In the span of a decade and a half, from 2010 to the end of 2024, the number of data centers in the US quadrupled. The trend is similar worldwide: more data centers, bigger, now or soon. The number of the construction projects of centers over 100 megawatts announced over the last four years total 377, according to data center certification and research agency Uptime Institute.
But before we allow Big Tech’s feverish race toward more compute, which environmentalists would not like us to allow, let us pause and consider another option: making do with what we have. Can we retrofit our current data centers to match the needs of our newest technology? Perhaps the building frenzy is not merited; perhaps we have all the facilities we need. A few upgrades here, some fresh servers over there, a new lick of paint, and voilà — an AI data center built from the shell of a legacy one.
“Most of the time what it’s going to mean is bulldozing the building and starting over from scratch.”
I took this idea to data center experts, who told me, in so many words, that no, our current data centers cannot readily be retrofitted to become AI superhouses. The problem is as physical as the ground you’re standing on: Legacy data centers cannot bear the weight of the latest AI technology. The racks that house computer chips or AI chips are simply too damn heavy for the floors, and they would crack under the weight.
Chris Brown, chief technical officer at Uptime Institute, summarized the situation: “We can retrofit the old ones to an extent, but not to the extent that a lot of these AI factories need.” Small sections of small data centers can accommodate small AI-focused workloads for a single Fortune 500 company, for example, he said. “But most of the time what it’s going to mean is bulldozing the building and starting over from scratch,” Brown said.
AI racks, the metal cabinets that house stacks of metal boxes called servers, which house the chips that do the computer or generative AI processing, have a weight problem. Thirty years ago, at the start of Brown’s career in data centers, racks averaged around 400 to 600 pounds. Think of the weight of a home refrigerator up to a baby grand piano. Now, it’s normal for racks to weigh 1,250 pounds to up to 2,500 pounds, falling in the range of a grizzly bear up to a Toyota Prius. But racks specialized with AI equipment fall to the upper end of the spectrum and beyond — Brown said the projected milestone weight of an AI rack is 5,000 pounds.
The extra weight, Brown said, is due to the amount of electronics crammed into the metal racks. Gaps between GPUs slow data transmission, which slows AI model training, which wastes precious compute power and, ultimately, money. The latest high-density racks come packed with memory chips (leading to the decline of the global supply of RAM) and hundreds up to 1,000 GPUs. Whereas traditional computer chip workloads of a decade ago averaged around 10 kilowatts per rack, AI workloads are now 35 times that, up to 350 kilowatts per rack. “They’re packing as much as they can into each rack and putting racks as close together as humanly possible to maximize that capability,” he said.

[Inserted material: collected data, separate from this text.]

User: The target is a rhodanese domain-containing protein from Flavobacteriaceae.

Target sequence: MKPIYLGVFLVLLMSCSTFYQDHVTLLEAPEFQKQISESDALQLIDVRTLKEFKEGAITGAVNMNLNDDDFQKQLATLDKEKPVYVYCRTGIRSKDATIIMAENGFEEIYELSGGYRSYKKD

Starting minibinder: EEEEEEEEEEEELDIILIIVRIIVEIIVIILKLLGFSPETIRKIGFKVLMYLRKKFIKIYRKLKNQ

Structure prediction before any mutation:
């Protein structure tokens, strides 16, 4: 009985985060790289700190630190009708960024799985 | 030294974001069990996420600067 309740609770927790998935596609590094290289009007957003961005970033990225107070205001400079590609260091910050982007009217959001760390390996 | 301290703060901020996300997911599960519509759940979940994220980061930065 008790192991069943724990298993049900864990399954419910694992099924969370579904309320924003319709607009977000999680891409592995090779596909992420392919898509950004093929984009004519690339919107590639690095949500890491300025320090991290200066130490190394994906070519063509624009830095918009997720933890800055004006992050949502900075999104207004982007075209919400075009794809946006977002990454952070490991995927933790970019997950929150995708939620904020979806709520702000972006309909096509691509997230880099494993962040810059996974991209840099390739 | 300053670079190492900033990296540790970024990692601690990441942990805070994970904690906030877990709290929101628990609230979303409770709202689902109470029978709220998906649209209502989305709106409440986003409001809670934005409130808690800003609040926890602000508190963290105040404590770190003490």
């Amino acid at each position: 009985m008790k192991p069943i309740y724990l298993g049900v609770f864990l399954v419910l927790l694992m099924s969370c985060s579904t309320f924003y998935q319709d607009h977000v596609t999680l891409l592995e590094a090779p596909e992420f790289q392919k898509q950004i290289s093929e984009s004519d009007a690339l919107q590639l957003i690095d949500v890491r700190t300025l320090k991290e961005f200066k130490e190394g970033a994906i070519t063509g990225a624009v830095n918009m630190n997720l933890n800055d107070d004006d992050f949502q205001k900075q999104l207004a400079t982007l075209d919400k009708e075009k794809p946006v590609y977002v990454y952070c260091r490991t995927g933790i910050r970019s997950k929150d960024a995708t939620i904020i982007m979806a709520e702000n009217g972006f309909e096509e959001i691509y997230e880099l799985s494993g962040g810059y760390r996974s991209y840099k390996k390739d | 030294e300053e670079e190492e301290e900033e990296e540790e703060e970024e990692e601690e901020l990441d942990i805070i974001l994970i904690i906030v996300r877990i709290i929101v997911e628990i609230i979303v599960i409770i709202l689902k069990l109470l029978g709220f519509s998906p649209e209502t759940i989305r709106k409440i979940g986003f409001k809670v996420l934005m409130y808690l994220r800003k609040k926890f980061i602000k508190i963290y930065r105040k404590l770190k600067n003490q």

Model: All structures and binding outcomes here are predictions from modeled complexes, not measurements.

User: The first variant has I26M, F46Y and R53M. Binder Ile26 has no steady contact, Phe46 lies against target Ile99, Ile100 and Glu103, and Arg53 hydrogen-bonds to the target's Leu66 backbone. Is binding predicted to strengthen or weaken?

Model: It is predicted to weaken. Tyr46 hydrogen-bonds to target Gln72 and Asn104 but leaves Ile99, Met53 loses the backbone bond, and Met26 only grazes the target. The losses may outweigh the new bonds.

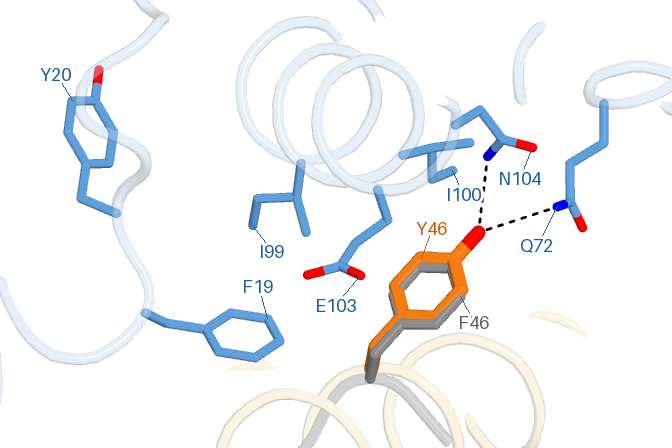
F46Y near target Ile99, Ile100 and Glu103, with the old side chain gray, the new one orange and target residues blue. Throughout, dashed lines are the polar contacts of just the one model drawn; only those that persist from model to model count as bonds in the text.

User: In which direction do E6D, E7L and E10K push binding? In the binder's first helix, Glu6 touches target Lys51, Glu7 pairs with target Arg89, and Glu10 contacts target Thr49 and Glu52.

More power generates more heat that needs to dissipate before a fire breaks out or the chips melt. Air blown over chips has been replaced or supplemented with cooling plates full of liquid, often a watery mixture of toxic coolants. Water weighs a little over 8 pounds per gallon. And don’t forget about the cables. There are often 10 to 35 racks lined up to form a single row in the bowels of a data center. In order to deliver enough power, the diameter of the cables, or a cable-like copper plate called a busway, needs to increase. (Imagine putting out a house fire with a kitchen sink faucet; better to spray water from a fire hose with its wide diameter.) Brown said that a modern busway weighs 37 pounds per linear foot.
“It’s all those things — it’s the weight of all the processors, all the memory, all of the chips that you need to be able to run the IT devices, all of the cooling hardware that you need inside of there,” he said. The structure of legacy data centers is not up to the task, Brown said. Many have raised floors, which top out at around 1,250 pounds per square foot for a static load, he noted. Dynamic loads, he said, such as a rack pushed across the floor, require higher weight bearing.
Even if you did reinforce the floor of an old center, other geometric problems persist, Chris McLean, president of data center construction firm Critical Facility Group, told The Verge. He has been designing data centers for nearly two decades, and the height of racks has grown by 3 feet during that time, from 6 feet to 9 feet. (The footprint has only increased from 2 by 2 feet to 2 by 3 feet.) The new height stands taller than industrial doorframes from a few years ago. Freight elevators, too, cannot withstand the weight of the gigantic racks, the apparatus on which they rest during moving, and the weight of the humans pushing the thing: “All of a sudden, you’re getting into a pretty beefy elevator for a multi-story,” McLean said.